- Task statement -
Whenever a line of the entries below holds the string "binding", copy that line and return it.

---------- Records for the task ----------

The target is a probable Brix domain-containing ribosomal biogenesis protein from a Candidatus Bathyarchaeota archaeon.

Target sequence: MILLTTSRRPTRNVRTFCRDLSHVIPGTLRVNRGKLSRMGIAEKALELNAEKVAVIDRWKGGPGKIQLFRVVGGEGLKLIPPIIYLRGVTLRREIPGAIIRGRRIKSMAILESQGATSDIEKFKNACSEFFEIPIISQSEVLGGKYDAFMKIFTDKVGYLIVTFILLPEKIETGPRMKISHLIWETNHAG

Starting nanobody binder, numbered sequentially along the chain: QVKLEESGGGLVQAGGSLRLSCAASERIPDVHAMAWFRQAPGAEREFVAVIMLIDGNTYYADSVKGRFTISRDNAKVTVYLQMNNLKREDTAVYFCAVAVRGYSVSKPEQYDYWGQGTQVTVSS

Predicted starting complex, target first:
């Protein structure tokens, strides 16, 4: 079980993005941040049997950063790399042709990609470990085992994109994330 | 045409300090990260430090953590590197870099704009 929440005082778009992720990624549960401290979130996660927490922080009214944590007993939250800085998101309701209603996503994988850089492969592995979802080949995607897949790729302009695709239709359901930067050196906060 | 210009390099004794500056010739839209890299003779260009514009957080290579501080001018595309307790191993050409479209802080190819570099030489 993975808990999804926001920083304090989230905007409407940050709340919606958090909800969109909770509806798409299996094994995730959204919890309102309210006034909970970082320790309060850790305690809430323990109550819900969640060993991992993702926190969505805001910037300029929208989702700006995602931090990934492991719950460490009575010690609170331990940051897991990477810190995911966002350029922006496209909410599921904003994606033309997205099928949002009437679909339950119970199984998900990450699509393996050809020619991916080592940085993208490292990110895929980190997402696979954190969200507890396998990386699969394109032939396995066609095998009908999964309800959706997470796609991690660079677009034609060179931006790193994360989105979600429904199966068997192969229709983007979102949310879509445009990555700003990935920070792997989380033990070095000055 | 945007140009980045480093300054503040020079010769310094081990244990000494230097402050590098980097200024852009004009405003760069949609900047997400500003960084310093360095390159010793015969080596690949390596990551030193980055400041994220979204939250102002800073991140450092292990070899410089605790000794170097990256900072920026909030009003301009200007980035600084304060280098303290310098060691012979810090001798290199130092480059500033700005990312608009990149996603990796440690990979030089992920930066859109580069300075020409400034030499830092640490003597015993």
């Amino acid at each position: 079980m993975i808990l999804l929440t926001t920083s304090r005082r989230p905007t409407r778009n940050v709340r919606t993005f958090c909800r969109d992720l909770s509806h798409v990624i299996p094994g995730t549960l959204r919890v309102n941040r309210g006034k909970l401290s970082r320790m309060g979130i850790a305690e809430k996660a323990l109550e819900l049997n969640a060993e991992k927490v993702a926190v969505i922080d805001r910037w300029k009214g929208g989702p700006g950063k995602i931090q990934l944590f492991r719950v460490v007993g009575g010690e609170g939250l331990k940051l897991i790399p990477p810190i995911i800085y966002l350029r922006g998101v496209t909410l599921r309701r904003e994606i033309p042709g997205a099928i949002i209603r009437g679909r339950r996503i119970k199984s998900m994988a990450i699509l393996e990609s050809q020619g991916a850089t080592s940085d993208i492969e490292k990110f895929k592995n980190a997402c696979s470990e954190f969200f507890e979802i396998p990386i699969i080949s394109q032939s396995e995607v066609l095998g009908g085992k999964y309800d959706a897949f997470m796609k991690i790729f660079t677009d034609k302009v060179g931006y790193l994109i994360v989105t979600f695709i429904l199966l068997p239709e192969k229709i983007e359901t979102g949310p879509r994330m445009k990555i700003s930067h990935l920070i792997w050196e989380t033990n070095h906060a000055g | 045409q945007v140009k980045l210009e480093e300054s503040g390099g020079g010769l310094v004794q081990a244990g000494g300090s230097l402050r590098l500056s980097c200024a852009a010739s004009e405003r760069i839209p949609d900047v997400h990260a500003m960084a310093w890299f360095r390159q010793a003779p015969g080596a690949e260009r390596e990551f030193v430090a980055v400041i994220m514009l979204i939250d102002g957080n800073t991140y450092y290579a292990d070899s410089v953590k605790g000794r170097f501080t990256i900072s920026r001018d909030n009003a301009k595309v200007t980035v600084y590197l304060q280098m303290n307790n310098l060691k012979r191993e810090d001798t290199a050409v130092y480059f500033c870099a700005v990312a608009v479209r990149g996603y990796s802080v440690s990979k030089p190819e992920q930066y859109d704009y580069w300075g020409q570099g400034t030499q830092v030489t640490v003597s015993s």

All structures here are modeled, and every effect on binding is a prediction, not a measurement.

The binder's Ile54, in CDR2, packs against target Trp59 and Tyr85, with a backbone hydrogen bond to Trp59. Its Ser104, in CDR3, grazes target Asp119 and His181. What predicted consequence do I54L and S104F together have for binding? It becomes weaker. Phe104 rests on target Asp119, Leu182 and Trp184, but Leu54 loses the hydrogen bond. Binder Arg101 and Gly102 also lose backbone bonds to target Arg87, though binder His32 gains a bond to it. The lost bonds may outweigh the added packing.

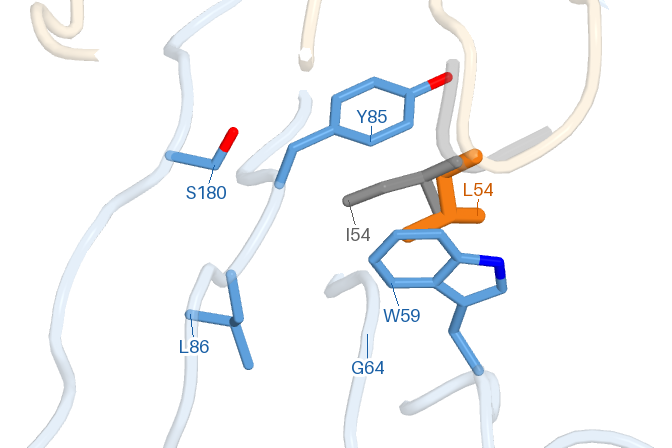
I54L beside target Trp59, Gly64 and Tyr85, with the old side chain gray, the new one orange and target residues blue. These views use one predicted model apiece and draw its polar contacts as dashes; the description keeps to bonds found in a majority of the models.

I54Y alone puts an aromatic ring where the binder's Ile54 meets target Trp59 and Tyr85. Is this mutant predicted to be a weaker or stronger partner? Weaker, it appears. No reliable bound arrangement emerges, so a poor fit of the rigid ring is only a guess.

----------

- Answer section -
All structures here are modeled, and every effect on binding is a prediction, not a measurement.
The binder's Ile54, in CDR2, packs against target Trp59 and Tyr85, with a backbone hydrogen bond to Trp59. Its Ser104, in CDR3, grazes target Asp119 and His181. What predicted consequence do I54L and S104F together have for binding? It becomes weaker. Phe104 rests on target Asp119, Leu182 and Trp184, but Leu54 loses the hydrogen bond. Binder Arg101 and Gly102 also lose backbone bonds to target Arg87, though binder His32 gains a bond to it. The lost bonds may outweigh the added packing.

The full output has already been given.